▶ [What you will do]: Starting at the line with "Biochemist: And F60L?" and ending at the line with "Biochemist: From there, what", print exactly the lines of the entries below. Pictures do not belong in the copy.

▶ [Data to use]:
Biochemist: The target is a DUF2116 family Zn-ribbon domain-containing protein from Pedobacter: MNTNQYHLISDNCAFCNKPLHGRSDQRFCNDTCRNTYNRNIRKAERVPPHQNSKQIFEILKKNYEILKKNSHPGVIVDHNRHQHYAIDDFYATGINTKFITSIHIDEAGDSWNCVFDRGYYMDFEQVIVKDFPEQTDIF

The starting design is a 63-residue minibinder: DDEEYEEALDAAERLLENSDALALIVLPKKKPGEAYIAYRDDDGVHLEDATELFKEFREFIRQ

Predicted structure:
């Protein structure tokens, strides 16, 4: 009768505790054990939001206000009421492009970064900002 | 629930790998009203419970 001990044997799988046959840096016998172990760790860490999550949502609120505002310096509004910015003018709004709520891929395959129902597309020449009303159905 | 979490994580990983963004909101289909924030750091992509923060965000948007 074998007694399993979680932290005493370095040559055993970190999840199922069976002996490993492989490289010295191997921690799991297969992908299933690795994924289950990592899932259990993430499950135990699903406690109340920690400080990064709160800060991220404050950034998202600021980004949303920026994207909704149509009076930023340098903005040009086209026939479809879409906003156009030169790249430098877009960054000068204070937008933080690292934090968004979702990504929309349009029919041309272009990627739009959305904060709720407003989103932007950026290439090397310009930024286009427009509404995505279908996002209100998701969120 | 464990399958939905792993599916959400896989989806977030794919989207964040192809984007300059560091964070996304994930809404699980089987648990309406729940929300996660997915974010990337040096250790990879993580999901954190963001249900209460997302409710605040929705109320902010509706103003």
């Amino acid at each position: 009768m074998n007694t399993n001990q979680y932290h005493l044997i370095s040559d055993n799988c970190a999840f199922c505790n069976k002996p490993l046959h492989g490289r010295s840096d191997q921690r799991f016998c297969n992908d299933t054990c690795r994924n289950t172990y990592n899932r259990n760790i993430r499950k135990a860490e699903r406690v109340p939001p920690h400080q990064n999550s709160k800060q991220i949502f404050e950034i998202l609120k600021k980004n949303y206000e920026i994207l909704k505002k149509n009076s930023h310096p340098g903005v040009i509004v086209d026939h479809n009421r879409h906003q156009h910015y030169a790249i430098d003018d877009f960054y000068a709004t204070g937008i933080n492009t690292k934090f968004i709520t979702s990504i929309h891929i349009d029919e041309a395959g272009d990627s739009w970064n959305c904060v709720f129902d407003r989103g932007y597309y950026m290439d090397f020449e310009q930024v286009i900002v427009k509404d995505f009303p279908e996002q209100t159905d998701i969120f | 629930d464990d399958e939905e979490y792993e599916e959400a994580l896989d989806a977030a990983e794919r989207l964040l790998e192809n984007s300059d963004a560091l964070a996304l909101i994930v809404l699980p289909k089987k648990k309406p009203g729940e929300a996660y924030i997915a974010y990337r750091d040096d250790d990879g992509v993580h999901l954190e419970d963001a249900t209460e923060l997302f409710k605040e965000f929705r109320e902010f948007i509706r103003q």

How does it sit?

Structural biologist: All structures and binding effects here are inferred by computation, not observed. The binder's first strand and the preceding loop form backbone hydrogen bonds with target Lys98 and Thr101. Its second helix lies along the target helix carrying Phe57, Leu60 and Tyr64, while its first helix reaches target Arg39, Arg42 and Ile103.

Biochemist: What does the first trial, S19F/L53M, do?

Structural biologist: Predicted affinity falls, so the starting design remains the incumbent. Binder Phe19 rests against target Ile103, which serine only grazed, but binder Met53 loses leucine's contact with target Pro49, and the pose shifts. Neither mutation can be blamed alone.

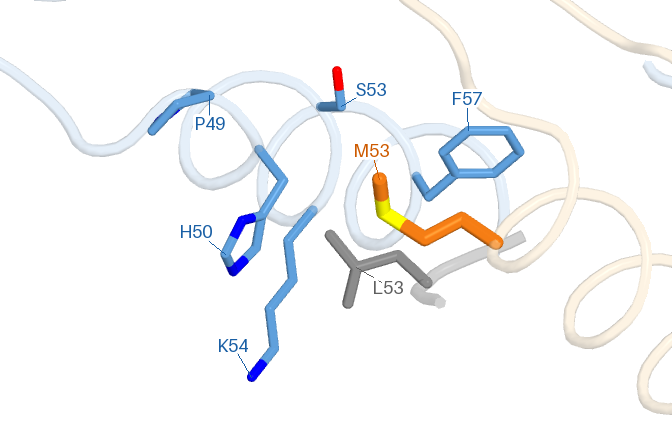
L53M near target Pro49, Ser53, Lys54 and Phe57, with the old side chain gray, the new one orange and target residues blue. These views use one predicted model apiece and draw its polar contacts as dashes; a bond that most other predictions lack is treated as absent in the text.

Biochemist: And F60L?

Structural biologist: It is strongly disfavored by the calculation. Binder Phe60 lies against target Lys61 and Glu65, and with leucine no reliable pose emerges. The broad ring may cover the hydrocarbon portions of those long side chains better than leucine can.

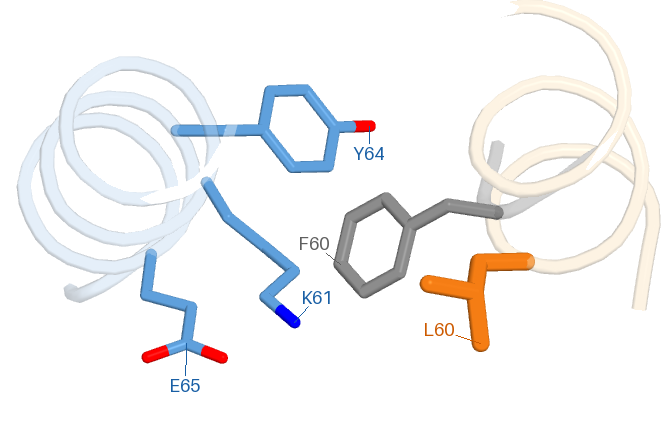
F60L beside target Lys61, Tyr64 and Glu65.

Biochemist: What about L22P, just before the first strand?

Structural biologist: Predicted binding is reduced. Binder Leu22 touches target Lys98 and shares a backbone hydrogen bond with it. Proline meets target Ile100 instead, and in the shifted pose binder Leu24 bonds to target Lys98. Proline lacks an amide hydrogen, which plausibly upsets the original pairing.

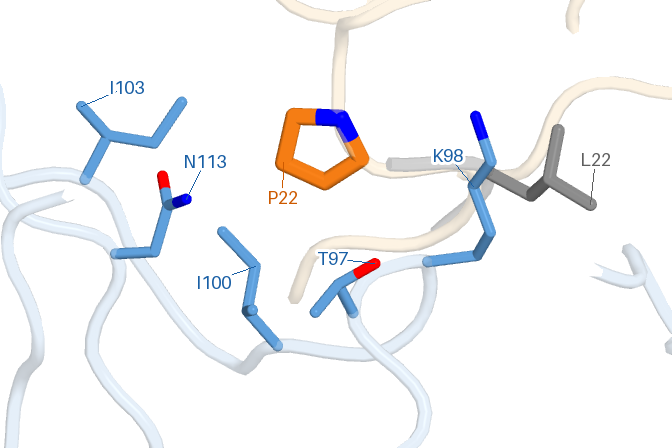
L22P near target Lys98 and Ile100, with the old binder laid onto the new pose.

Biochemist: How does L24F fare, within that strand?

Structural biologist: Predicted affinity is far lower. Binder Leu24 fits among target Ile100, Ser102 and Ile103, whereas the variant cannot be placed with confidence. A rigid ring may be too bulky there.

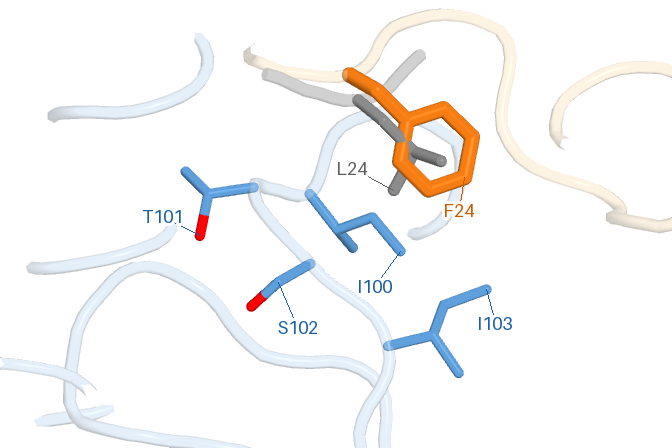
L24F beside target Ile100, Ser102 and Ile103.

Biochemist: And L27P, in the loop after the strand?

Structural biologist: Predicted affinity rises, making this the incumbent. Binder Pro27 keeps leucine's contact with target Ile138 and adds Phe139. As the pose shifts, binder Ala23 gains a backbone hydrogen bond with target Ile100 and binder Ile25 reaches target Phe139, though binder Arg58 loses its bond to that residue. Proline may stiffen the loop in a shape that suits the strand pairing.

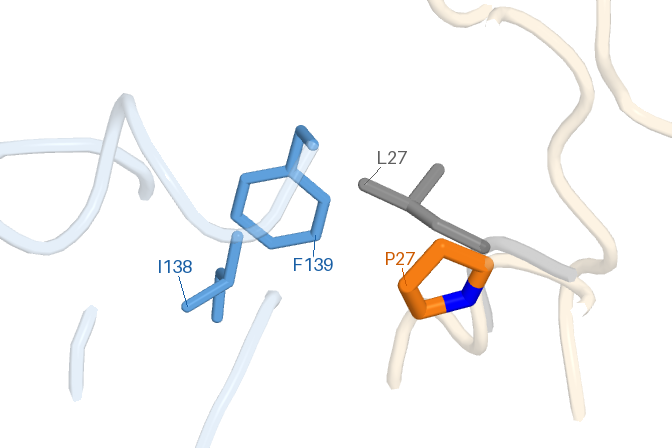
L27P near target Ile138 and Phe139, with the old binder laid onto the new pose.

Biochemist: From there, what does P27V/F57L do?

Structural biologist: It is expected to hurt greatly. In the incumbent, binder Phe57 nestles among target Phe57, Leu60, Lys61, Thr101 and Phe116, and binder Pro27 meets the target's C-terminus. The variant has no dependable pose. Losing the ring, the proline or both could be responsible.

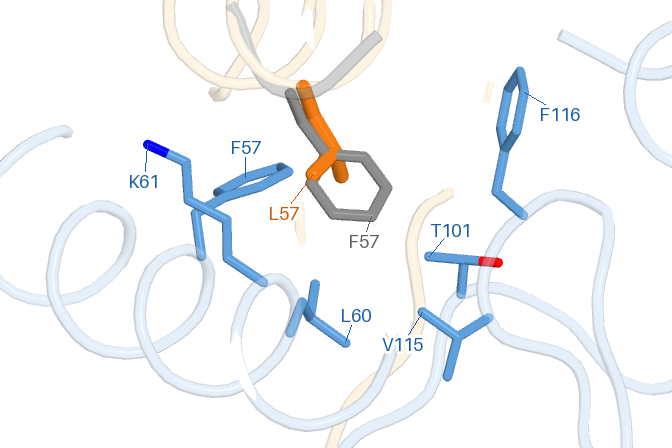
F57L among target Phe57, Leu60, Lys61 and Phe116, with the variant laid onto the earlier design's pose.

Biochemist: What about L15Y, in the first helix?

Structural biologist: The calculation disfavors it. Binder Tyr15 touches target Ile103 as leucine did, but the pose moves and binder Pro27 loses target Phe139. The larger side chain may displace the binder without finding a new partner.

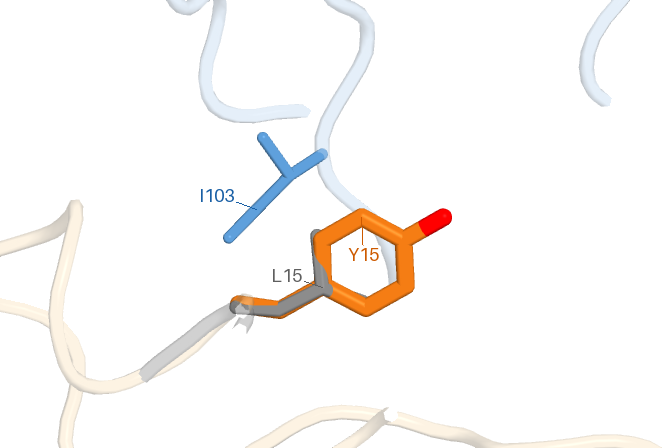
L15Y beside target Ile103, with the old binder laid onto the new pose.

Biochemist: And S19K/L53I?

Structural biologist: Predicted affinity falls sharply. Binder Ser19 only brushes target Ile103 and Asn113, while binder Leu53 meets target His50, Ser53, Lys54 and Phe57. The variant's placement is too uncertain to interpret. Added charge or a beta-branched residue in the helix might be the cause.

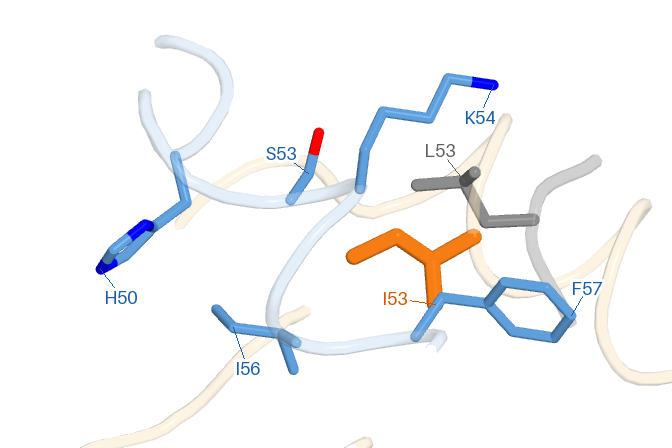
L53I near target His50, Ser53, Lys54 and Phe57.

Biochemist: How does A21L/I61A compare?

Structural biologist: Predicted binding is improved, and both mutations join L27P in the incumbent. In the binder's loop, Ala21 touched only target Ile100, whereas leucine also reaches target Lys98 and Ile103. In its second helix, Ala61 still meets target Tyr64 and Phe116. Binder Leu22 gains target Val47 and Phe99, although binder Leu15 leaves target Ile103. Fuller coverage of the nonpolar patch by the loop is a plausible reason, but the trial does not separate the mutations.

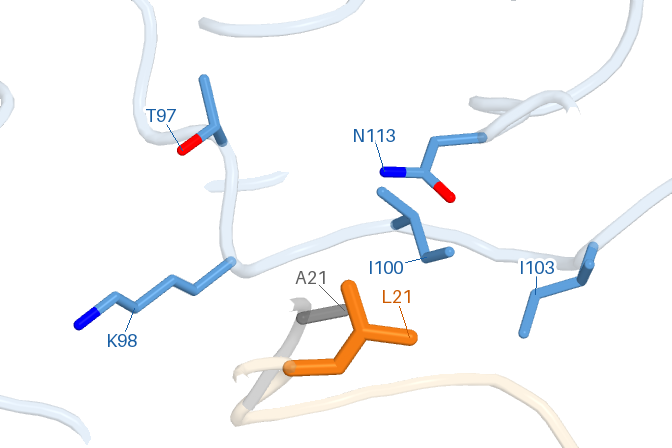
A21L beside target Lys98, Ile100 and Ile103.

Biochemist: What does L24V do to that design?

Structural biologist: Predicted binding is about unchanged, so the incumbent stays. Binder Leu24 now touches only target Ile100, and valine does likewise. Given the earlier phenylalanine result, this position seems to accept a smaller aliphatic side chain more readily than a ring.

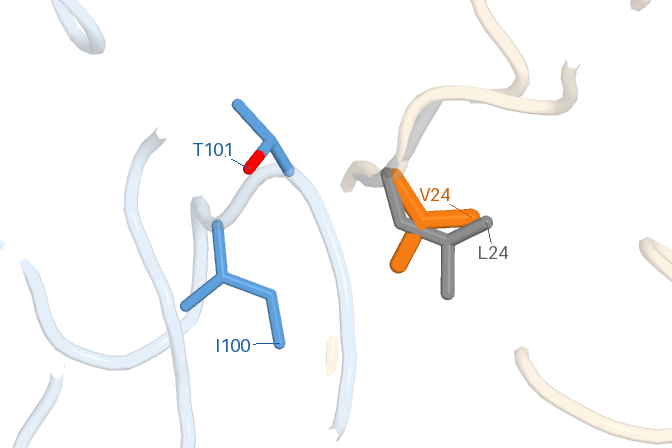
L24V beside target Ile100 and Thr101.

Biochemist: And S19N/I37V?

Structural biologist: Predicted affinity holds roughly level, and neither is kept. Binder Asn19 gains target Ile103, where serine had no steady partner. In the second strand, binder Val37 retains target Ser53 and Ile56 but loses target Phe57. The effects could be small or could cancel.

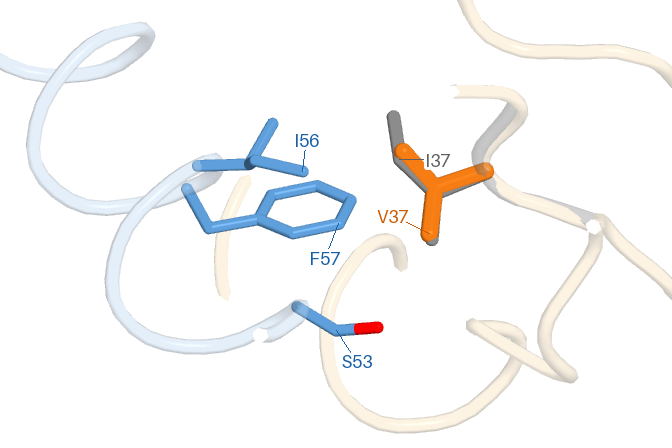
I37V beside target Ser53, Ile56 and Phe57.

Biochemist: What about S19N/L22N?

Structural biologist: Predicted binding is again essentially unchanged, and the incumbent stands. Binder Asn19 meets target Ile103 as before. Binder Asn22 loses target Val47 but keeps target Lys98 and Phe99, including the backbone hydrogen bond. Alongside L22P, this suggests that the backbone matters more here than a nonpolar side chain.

---

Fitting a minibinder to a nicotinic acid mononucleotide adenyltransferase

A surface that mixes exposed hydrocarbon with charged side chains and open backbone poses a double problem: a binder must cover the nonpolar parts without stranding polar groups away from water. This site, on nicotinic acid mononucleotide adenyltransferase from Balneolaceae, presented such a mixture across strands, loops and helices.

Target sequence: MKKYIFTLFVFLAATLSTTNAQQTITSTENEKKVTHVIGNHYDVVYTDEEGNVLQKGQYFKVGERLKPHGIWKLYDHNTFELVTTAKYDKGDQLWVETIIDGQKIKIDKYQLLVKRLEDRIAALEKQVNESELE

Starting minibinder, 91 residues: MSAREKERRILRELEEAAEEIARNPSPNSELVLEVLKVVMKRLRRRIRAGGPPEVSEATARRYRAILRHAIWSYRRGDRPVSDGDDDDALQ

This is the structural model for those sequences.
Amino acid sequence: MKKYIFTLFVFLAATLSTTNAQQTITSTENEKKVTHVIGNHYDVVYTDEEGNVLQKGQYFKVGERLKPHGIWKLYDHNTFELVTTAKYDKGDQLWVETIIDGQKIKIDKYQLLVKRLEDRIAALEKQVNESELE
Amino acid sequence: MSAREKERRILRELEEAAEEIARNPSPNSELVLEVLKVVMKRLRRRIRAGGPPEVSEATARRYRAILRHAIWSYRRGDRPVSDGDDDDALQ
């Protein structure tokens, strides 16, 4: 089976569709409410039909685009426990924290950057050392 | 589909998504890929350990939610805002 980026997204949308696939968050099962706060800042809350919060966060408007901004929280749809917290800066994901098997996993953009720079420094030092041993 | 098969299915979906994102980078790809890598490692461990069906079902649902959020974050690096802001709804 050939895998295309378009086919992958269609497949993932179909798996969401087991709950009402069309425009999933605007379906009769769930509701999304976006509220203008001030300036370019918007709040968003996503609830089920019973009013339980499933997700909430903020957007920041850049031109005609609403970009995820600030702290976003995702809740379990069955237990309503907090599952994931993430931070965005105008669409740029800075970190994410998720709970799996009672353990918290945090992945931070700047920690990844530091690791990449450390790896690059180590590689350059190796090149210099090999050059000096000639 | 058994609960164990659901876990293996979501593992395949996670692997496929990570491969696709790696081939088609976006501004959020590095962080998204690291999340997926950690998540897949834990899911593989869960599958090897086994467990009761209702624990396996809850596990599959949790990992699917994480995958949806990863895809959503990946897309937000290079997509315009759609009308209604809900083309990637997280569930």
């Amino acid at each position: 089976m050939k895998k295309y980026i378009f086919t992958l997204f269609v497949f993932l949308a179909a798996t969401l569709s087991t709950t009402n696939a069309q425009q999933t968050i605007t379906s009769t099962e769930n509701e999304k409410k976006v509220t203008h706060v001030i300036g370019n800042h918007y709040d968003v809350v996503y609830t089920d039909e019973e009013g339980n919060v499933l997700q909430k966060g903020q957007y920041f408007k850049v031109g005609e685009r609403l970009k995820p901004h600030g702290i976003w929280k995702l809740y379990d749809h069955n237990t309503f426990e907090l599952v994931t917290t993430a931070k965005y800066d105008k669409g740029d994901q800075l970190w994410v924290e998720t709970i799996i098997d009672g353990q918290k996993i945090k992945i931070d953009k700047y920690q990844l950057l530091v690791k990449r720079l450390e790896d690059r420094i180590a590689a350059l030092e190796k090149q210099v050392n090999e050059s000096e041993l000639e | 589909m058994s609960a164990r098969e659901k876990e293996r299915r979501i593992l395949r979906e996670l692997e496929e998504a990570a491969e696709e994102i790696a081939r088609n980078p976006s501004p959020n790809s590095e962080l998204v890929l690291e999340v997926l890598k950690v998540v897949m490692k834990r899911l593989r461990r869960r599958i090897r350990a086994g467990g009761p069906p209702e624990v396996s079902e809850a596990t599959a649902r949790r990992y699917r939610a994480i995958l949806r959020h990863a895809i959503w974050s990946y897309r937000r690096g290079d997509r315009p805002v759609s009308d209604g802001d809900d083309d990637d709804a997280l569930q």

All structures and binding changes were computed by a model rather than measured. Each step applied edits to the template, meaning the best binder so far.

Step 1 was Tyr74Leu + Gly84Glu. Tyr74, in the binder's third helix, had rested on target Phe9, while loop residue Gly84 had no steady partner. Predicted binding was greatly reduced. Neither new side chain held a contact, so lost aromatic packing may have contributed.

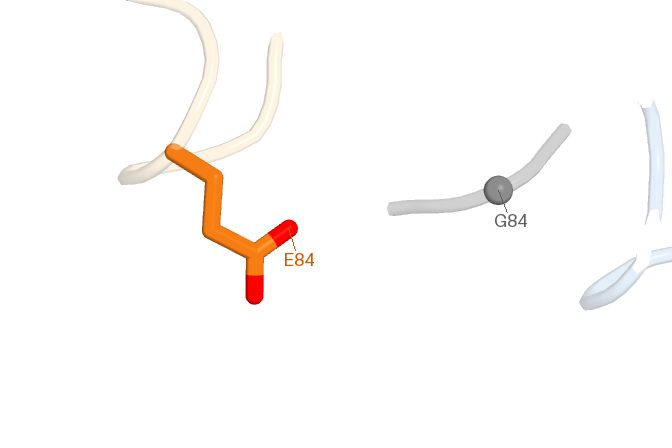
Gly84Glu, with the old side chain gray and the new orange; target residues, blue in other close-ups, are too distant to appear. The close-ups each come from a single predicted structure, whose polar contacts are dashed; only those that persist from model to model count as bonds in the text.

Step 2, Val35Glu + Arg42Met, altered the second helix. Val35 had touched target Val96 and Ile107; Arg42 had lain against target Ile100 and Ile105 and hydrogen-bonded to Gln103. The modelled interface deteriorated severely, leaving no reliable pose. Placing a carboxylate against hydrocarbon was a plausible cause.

▶ [Task result]:
Biochemist: And F60L?

Structural biologist: It is strongly disfavored by the calculation. Binder Phe60 lies against target Lys61 and Glu65, and with leucine no reliable pose emerges. The broad ring may cover the hydrocarbon portions of those long side chains better than leucine can.

F60L beside target Lys61, Tyr64 and Glu65.

Biochemist: What about L22P, just before the first strand?

Structural biologist: Predicted binding is reduced. Binder Leu22 touches target Lys98 and shares a backbone hydrogen bond with it. Proline meets target Ile100 instead, and in the shifted pose binder Leu24 bonds to target Lys98. Proline lacks an amide hydrogen, which plausibly upsets the original pairing.

L22P near target Lys98 and Ile100, with the old binder laid onto the new pose.

Biochemist: How does L24F fare, within that strand?

Structural biologist: Predicted affinity is far lower. Binder Leu24 fits among target Ile100, Ser102 and Ile103, whereas the variant cannot be placed with confidence. A rigid ring may be too bulky there.

L24F beside target Ile100, Ser102 and Ile103.

Biochemist: And L27P, in the loop after the strand?

Structural biologist: Predicted affinity rises, making this the incumbent. Binder Pro27 keeps leucine's contact with target Ile138 and adds Phe139. As the pose shifts, binder Ala23 gains a backbone hydrogen bond with target Ile100 and binder Ile25 reaches target Phe139, though binder Arg58 loses its bond to that residue. Proline may stiffen the loop in a shape that suits the strand pairing.

L27P near target Ile138 and Phe139, with the old binder laid onto the new pose.

Biochemist: From there, what does P27V/F57L do?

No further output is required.